**Aim of the task**:
Reproduce the records that follow exactly; any picture among them stays out.

(Records from a data source)
======

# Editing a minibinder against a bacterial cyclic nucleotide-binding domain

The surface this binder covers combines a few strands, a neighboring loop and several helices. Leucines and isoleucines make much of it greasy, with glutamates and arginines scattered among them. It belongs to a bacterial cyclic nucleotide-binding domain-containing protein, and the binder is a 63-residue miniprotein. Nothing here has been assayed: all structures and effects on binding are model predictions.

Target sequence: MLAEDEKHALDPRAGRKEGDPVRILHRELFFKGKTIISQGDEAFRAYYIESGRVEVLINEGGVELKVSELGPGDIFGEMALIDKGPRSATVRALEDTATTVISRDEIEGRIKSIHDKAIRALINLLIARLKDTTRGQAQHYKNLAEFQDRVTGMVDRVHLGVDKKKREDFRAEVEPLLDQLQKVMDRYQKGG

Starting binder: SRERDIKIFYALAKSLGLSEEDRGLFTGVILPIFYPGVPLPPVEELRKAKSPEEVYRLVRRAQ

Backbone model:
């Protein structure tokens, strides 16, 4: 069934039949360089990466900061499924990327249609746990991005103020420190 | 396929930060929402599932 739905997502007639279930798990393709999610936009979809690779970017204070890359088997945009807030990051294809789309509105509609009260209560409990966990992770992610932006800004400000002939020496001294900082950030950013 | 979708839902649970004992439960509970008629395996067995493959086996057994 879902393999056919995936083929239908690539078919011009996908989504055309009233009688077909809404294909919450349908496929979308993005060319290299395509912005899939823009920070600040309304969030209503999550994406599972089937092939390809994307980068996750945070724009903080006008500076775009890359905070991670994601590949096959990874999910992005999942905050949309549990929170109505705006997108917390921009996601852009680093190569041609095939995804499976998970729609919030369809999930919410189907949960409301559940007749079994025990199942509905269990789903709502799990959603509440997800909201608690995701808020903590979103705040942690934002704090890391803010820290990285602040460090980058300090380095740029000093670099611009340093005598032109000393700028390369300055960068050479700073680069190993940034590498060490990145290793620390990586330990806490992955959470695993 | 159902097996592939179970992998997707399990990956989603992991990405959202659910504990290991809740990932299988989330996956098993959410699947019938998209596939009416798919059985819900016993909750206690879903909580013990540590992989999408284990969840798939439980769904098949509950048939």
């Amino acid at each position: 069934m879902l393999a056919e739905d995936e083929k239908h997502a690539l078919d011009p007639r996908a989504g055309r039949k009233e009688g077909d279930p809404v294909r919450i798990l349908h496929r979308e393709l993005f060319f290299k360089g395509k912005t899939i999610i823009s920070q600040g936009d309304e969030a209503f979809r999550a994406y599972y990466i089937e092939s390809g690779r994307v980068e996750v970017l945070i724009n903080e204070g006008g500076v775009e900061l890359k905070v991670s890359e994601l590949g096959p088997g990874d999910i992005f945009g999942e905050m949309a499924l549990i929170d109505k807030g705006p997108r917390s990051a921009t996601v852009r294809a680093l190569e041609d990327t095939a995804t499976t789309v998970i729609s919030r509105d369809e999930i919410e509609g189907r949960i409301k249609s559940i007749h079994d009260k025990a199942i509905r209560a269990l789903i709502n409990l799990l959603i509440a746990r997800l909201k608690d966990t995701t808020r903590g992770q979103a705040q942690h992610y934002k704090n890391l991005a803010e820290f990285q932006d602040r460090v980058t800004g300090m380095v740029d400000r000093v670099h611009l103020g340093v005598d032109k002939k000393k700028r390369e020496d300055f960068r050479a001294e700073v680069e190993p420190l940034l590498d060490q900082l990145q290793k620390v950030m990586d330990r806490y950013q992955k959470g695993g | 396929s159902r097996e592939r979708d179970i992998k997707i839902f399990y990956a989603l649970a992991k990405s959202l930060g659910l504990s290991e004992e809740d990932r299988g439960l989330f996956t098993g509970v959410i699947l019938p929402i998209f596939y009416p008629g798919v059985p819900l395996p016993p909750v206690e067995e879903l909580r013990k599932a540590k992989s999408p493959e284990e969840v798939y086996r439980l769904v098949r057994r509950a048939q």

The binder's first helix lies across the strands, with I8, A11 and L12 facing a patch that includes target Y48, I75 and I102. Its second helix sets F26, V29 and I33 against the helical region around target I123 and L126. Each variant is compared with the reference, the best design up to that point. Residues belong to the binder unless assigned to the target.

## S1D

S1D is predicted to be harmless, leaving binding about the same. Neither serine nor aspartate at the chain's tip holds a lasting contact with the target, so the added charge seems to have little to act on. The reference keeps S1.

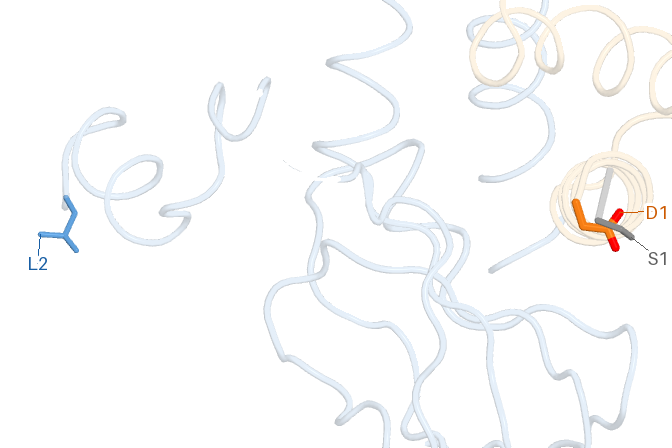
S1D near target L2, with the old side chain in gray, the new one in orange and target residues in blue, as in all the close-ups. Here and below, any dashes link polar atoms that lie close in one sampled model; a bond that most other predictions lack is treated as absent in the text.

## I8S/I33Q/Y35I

======

**Response to this task**:
# Editing a minibinder against a bacterial cyclic nucleotide-binding domain

The surface this binder covers combines a few strands, a neighboring loop and several helices. Leucines and isoleucines make much of it greasy, with glutamates and arginines scattered among them. It belongs to a bacterial cyclic nucleotide-binding domain-containing protein, and the binder is a 63-residue miniprotein. Nothing here has been assayed: all structures and effects on binding are model predictions.

Target sequence: MLAEDEKHALDPRAGRKEGDPVRILHRELFFKGKTIISQGDEAFRAYYIESGRVEVLINEGGVELKVSELGPGDIFGEMALIDKGPRSATVRALEDTATTVISRDEIEGRIKSIHDKAIRALINLLIARLKDTTRGQAQHYKNLAEFQDRVTGMVDRVHLGVDKKKREDFRAEVEPLLDQLQKVMDRYQKGG

Starting binder: SRERDIKIFYALAKSLGLSEEDRGLFTGVILPIFYPGVPLPPVEELRKAKSPEEVYRLVRRAQ

Backbone model:
């Protein structure tokens, strides 16, 4: 069934039949360089990466900061499924990327249609746990991005103020420190 | 396929930060929402599932 739905997502007639279930798990393709999610936009979809690779970017204070890359088997945009807030990051294809789309509105509609009260209560409990966990992770992610932006800004400000002939020496001294900082950030950013 | 979708839902649970004992439960509970008629395996067995493959086996057994 879902393999056919995936083929239908690539078919011009996908989504055309009233009688077909809404294909919450349908496929979308993005060319290299395509912005899939823009920070600040309304969030209503999550994406599972089937092939390809994307980068996750945070724009903080006008500076775009890359905070991670994601590949096959990874999910992005999942905050949309549990929170109505705006997108917390921009996601852009680093190569041609095939995804499976998970729609919030369809999930919410189907949960409301559940007749079994025990199942509905269990789903709502799990959603509440997800909201608690995701808020903590979103705040942690934002704090890391803010820290990285602040460090980058300090380095740029000093670099611009340093005598032109000393700028390369300055960068050479700073680069190993940034590498060490990145290793620390990586330990806490992955959470695993 | 159902097996592939179970992998997707399990990956989603992991990405959202659910504990290991809740990932299988989330996956098993959410699947019938998209596939009416798919059985819900016993909750206690879903909580013990540590992989999408284990969840798939439980769904098949509950048939």
């Amino acid at each position: 069934m879902l393999a056919e739905d995936e083929k239908h997502a690539l078919d011009p007639r996908a989504g055309r039949k009233e009688g077909d279930p809404v294909r919450i798990l349908h496929r979308e393709l993005f060319f290299k360089g395509k912005t899939i999610i823009s920070q600040g936009d309304e969030a209503f979809r999550a994406y599972y990466i089937e092939s390809g690779r994307v980068e996750v970017l945070i724009n903080e204070g006008g500076v775009e900061l890359k905070v991670s890359e994601l590949g096959p088997g990874d999910i992005f945009g999942e905050m949309a499924l549990i929170d109505k807030g705006p997108r917390s990051a921009t996601v852009r294809a680093l190569e041609d990327t095939a995804t499976t789309v998970i729609s919030r509105d369809e999930i919410e509609g189907r949960i409301k249609s559940i007749h079994d009260k025990a199942i509905r209560a269990l789903i709502n409990l799990l959603i509440a746990r997800l909201k608690d966990t995701t808020r903590g992770q979103a705040q942690h992610y934002k704090n890391l991005a803010e820290f990285q932006d602040r460090v980058t800004g300090m380095v740029d400000r000093v670099h611009l103020g340093v005598d032109k002939k000393k700028r390369e020496d300055f960068r050479a001294e700073v680069e190993p420190l940034l590498d060490q900082l990145q290793k620390v950030m990586d330990r806490y950013q992955k959470g695993g | 396929s159902r097996e592939r979708d179970i992998k997707i839902f399990y990956a989603l649970a992991k990405s959202l930060g659910l504990s290991e004992e809740d990932r299988g439960l989330f996956t098993g509970v959410i699947l019938p929402i998209f596939y009416p008629g798919v059985p819900l395996p016993p909750v206690e067995e879903l909580r013990k599932a540590k992989s999408p493959e284990e969840v798939y086996r439980l769904v098949r057994r509950a048939q």

The binder's first helix lies across the strands, with I8, A11 and L12 facing a patch that includes target Y48, I75 and I102. Its second helix sets F26, V29 and I33 against the helical region around target I123 and L126. Each variant is compared with the reference, the best design up to that point. Residues belong to the binder unless assigned to the target.

## S1D

S1D is predicted to be harmless, leaving binding about the same. Neither serine nor aspartate at the chain's tip holds a lasting contact with the target, so the added charge seems to have little to act on. The reference keeps S1.

S1D near target L2, with the old side chain in gray, the new one in orange and target residues in blue, as in all the close-ups. Here and below, any dashes link polar atoms that lie close in one sampled model; a bond that most other predictions lack is treated as absent in the text.

## I8S/I33Q/Y35I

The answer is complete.